• What you will do:
All of the records below must be output exactly, with no pictures carried over.

[Opening Data provided section]

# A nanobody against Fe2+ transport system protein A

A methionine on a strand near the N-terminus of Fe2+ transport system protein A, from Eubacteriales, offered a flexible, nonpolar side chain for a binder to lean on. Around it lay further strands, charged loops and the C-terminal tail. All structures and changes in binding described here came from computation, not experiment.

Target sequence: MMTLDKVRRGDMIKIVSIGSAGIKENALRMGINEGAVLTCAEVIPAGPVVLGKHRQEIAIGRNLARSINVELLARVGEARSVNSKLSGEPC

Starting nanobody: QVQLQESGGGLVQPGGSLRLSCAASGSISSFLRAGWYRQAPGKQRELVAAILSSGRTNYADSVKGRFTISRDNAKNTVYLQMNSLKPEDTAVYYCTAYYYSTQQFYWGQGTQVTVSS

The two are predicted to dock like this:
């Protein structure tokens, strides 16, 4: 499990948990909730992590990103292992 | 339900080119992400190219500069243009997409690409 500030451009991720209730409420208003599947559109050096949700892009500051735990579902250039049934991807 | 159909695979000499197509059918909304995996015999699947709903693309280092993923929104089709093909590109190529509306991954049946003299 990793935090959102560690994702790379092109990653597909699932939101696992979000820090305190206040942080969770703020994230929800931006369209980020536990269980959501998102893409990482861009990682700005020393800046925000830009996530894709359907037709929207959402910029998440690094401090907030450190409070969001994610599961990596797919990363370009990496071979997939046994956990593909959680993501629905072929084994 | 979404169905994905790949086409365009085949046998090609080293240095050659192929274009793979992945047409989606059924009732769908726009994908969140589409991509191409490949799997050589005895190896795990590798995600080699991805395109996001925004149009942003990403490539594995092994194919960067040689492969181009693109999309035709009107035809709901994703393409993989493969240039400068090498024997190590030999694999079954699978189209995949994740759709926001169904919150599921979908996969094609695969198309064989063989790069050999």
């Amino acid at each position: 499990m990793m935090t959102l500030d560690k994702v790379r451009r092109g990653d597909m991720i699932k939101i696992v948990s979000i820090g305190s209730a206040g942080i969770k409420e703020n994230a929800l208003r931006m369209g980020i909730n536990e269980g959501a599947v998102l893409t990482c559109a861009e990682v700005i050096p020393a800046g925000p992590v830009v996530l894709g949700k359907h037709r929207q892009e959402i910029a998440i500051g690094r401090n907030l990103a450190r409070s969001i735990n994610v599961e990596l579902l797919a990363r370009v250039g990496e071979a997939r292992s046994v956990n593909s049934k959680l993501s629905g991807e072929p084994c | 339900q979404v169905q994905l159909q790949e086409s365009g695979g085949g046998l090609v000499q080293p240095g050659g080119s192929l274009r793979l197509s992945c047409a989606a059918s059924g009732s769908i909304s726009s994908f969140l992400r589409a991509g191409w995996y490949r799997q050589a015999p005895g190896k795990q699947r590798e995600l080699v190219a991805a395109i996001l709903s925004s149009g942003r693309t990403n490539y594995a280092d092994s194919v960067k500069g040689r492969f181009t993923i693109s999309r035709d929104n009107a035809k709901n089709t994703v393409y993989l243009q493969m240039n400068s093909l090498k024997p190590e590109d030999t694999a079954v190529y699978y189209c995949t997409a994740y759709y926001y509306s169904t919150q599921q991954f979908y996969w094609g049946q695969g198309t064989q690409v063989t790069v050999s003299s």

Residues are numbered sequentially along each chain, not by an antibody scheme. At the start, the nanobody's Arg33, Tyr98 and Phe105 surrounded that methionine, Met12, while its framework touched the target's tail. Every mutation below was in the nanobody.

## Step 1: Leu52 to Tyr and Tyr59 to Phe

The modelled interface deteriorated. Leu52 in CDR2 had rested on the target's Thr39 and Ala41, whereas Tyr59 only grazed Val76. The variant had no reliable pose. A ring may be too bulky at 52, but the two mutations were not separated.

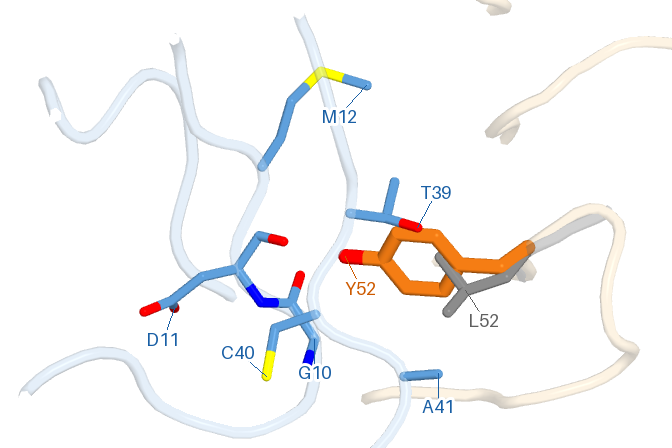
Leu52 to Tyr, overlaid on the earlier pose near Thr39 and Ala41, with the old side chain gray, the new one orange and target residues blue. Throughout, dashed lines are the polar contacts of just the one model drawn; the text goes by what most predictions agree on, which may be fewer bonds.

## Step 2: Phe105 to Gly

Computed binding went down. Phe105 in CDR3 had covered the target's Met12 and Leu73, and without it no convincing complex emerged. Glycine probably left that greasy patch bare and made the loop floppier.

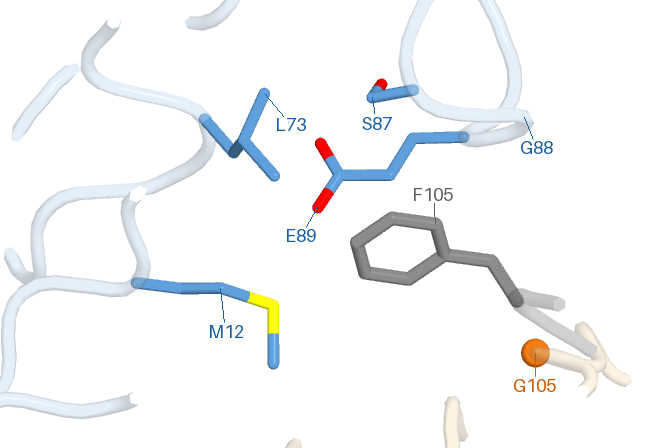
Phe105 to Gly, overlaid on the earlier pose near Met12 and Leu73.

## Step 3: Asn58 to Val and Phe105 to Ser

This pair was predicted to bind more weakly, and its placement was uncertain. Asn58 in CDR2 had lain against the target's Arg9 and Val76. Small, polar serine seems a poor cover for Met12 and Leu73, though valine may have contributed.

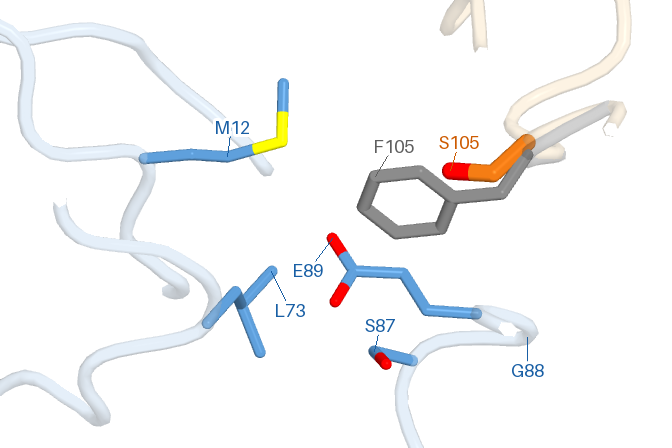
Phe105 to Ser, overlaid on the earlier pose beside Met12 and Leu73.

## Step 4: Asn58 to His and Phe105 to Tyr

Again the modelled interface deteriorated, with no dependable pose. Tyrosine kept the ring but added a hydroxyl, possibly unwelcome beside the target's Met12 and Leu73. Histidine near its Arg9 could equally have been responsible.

[Closing Data provided section]

• Exercise result:
# A nanobody against Fe2+ transport system protein A

A methionine on a strand near the N-terminus of Fe2+ transport system protein A, from Eubacteriales, offered a flexible, nonpolar side chain for a binder to lean on. Around it lay further strands, charged loops and the C-terminal tail. All structures and changes in binding described here came from computation, not experiment.

Target sequence: MMTLDKVRRGDMIKIVSIGSAGIKENALRMGINEGAVLTCAEVIPAGPVVLGKHRQEIAIGRNLARSINVELLARVGEARSVNSKLSGEPC

Starting nanobody: QVQLQESGGGLVQPGGSLRLSCAASGSISSFLRAGWYRQAPGKQRELVAAILSSGRTNYADSVKGRFTISRDNAKNTVYLQMNSLKPEDTAVYYCTAYYYSTQQFYWGQGTQVTVSS

The two are predicted to dock like this:
């Protein structure tokens, strides 16, 4: 499990948990909730992590990103292992 | 339900080119992400190219500069243009997409690409 500030451009991720209730409420208003599947559109050096949700892009500051735990579902250039049934991807 | 159909695979000499197509059918909304995996015999699947709903693309280092993923929104089709093909590109190529509306991954049946003299 990793935090959102560690994702790379092109990653597909699932939101696992979000820090305190206040942080969770703020994230929800931006369209980020536990269980959501998102893409990482861009990682700005020393800046925000830009996530894709359907037709929207959402910029998440690094401090907030450190409070969001994610599961990596797919990363370009990496071979997939046994956990593909959680993501629905072929084994 | 979404169905994905790949086409365009085949046998090609080293240095050659192929274009793979992945047409989606059924009732769908726009994908969140589409991509191409490949799997050589005895190896795990590798995600080699991805395109996001925004149009942003990403490539594995092994194919960067040689492969181009693109999309035709009107035809709901994703393409993989493969240039400068090498024997190590030999694999079954699978189209995949994740759709926001169904919150599921979908996969094609695969198309064989063989790069050999």
């Amino acid at each position: 499990m990793m935090t959102l500030d560690k994702v790379r451009r092109g990653d597909m991720i699932k939101i696992v948990s979000i820090g305190s209730a206040g942080i969770k409420e703020n994230a929800l208003r931006m369209g980020i909730n536990e269980g959501a599947v998102l893409t990482c559109a861009e990682v700005i050096p020393a800046g925000p992590v830009v996530l894709g949700k359907h037709r929207q892009e959402i910029a998440i500051g690094r401090n907030l990103a450190r409070s969001i735990n994610v599961e990596l579902l797919a990363r370009v250039g990496e071979a997939r292992s046994v956990n593909s049934k959680l993501s629905g991807e072929p084994c | 339900q979404v169905q994905l159909q790949e086409s365009g695979g085949g046998l090609v000499q080293p240095g050659g080119s192929l274009r793979l197509s992945c047409a989606a059918s059924g009732s769908i909304s726009s994908f969140l992400r589409a991509g191409w995996y490949r799997q050589a015999p005895g190896k795990q699947r590798e995600l080699v190219a991805a395109i996001l709903s925004s149009g942003r693309t990403n490539y594995a280092d092994s194919v960067k500069g040689r492969f181009t993923i693109s999309r035709d929104n009107a035809k709901n089709t994703v393409y993989l243009q493969m240039n400068s093909l090498k024997p190590e590109d030999t694999a079954v190529y699978y189209c995949t997409a994740y759709y926001y509306s169904t919150q599921q991954f979908y996969w094609g049946q695969g198309t064989q690409v063989t790069v050999s003299s």

Residues are numbered sequentially along each chain, not by an antibody scheme. At the start, the nanobody's Arg33, Tyr98 and Phe105 surrounded that methionine, Met12, while its framework touched the target's tail. Every mutation below was in the nanobody.

## Step 1: Leu52 to Tyr and Tyr59 to Phe

The modelled interface deteriorated. Leu52 in CDR2 had rested on the target's Thr39 and Ala41, whereas Tyr59 only grazed Val76. The variant had no reliable pose. A ring may be too bulky at 52, but the two mutations were not separated.

Leu52 to Tyr, overlaid on the earlier pose near Thr39 and Ala41, with the old side chain gray, the new one orange and target residues blue. Throughout, dashed lines are the polar contacts of just the one model drawn; the text goes by what most predictions agree on, which may be fewer bonds.

## Step 2: Phe105 to Gly

Computed binding went down. Phe105 in CDR3 had covered the target's Met12 and Leu73, and without it no convincing complex emerged. Glycine probably left that greasy patch bare and made the loop floppier.

Phe105 to Gly, overlaid on the earlier pose near Met12 and Leu73.

## Step 3: Asn58 to Val and Phe105 to Ser

This pair was predicted to bind more weakly, and its placement was uncertain. Asn58 in CDR2 had lain against the target's Arg9 and Val76. Small, polar serine seems a poor cover for Met12 and Leu73, though valine may have contributed.

Phe105 to Ser, overlaid on the earlier pose beside Met12 and Leu73.

## Step 4: Asn58 to His and Phe105 to Tyr

Again the modelled interface deteriorated, with no dependable pose. Tyrosine kept the ring but added a hydroxyl, possibly unwelcome beside the target's Met12 and Leu73. Histidine near its Arg9 could equally have been responsible.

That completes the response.